Whenever a line in the entries below contains the string "covers", copy that line.

EXERCISE MATERIALS
--
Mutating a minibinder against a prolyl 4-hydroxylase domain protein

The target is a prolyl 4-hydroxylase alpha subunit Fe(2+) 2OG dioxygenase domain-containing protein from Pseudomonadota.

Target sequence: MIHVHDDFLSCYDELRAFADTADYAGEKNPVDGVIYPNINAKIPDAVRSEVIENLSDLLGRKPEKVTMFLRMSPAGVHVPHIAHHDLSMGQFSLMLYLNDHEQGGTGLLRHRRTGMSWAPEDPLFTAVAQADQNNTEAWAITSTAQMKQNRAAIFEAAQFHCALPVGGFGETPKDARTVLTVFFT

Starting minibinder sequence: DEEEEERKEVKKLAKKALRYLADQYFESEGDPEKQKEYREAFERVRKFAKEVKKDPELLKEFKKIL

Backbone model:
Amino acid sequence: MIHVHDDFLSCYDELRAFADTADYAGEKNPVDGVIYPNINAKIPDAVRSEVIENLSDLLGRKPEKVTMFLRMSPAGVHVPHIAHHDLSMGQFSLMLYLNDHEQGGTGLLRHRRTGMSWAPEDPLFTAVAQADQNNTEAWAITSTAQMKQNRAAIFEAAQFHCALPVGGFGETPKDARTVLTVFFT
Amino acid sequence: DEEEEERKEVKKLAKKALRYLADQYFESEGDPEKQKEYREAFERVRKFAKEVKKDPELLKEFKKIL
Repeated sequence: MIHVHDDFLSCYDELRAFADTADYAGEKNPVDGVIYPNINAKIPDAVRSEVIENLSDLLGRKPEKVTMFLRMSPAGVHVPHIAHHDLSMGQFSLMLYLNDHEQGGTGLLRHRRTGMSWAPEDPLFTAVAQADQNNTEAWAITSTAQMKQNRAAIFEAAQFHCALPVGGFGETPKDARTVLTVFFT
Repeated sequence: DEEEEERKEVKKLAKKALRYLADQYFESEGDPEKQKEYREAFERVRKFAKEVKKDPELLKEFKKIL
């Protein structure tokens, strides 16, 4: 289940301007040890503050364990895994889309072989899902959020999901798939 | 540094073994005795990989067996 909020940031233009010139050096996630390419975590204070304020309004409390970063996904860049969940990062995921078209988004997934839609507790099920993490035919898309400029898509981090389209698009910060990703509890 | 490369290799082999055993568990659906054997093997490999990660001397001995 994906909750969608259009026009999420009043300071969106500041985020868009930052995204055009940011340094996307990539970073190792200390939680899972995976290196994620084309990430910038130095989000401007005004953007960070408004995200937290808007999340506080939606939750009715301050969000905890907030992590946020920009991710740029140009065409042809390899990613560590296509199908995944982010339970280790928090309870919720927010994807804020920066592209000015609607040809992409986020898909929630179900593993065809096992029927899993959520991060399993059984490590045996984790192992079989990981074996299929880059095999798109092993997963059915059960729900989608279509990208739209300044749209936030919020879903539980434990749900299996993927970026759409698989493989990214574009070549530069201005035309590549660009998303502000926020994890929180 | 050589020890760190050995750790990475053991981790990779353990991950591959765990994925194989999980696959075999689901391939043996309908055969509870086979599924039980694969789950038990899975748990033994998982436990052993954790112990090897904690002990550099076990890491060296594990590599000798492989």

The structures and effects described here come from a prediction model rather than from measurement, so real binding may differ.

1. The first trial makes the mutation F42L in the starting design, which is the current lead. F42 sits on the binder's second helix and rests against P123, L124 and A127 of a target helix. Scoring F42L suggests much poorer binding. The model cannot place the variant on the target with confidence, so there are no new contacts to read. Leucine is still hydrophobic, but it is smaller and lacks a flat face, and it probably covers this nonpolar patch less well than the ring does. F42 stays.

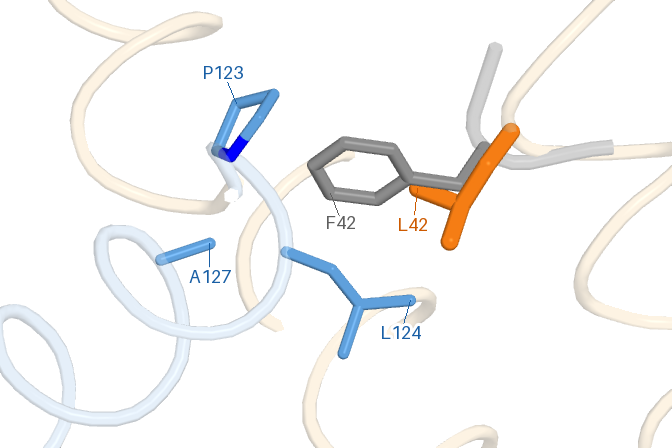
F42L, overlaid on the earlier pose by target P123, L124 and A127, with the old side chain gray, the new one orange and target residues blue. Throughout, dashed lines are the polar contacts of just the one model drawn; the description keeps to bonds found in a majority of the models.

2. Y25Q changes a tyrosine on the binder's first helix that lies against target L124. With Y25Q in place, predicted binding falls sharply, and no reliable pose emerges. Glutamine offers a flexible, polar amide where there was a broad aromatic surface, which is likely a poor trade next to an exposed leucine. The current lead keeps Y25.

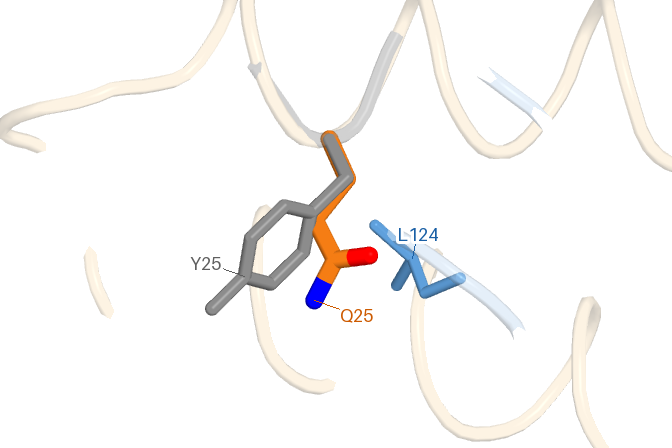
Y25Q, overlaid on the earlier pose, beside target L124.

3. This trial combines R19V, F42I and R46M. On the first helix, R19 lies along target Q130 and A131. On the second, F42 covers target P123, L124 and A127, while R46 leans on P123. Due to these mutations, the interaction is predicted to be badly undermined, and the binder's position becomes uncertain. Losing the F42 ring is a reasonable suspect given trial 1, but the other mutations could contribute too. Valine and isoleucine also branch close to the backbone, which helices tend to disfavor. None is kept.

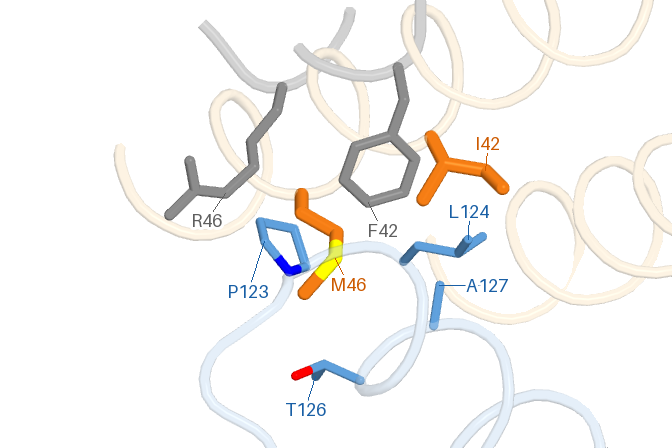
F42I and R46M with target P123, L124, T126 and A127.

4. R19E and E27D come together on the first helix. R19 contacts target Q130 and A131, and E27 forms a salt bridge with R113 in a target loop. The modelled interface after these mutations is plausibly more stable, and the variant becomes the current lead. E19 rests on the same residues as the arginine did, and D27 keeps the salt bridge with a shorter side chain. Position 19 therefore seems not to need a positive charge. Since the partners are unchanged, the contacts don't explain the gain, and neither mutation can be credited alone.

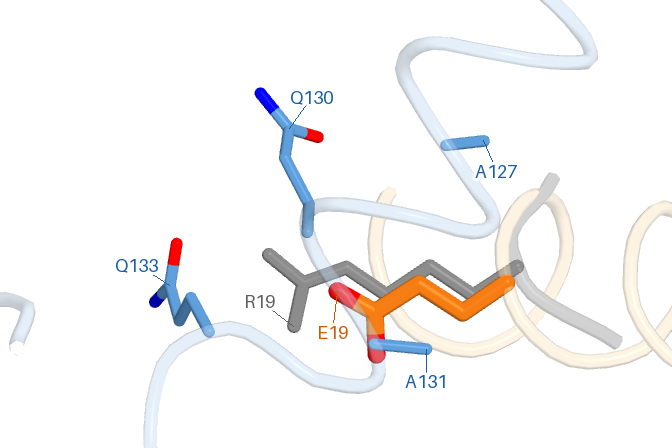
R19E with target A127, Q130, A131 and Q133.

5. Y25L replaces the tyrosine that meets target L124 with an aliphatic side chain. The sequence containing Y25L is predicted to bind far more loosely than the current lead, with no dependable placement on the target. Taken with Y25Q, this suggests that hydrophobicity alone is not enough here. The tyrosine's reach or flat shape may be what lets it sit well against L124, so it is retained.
--
TASK SOLUTION
1. The first trial makes the mutation F42L in the starting design, which is the current lead. F42 sits on the binder's second helix and rests against P123, L124 and A127 of a target helix. Scoring F42L suggests much poorer binding. The model cannot place the variant on the target with confidence, so there are no new contacts to read. Leucine is still hydrophobic, but it is smaller and lacks a flat face, and it probably covers this nonpolar patch less well than the ring does. F42 stays.
3. This trial combines R19V, F42I and R46M. On the first helix, R19 lies along target Q130 and A131. On the second, F42 covers target P123, L124 and A127, while R46 leans on P123. Due to these mutations, the interaction is predicted to be badly undermined, and the binder's position becomes uncertain. Losing the F42 ring is a reasonable suspect given trial 1, but the other mutations could contribute too. Valine and isoleucine also branch close to the backbone, which helices tend to disfavor. None is kept.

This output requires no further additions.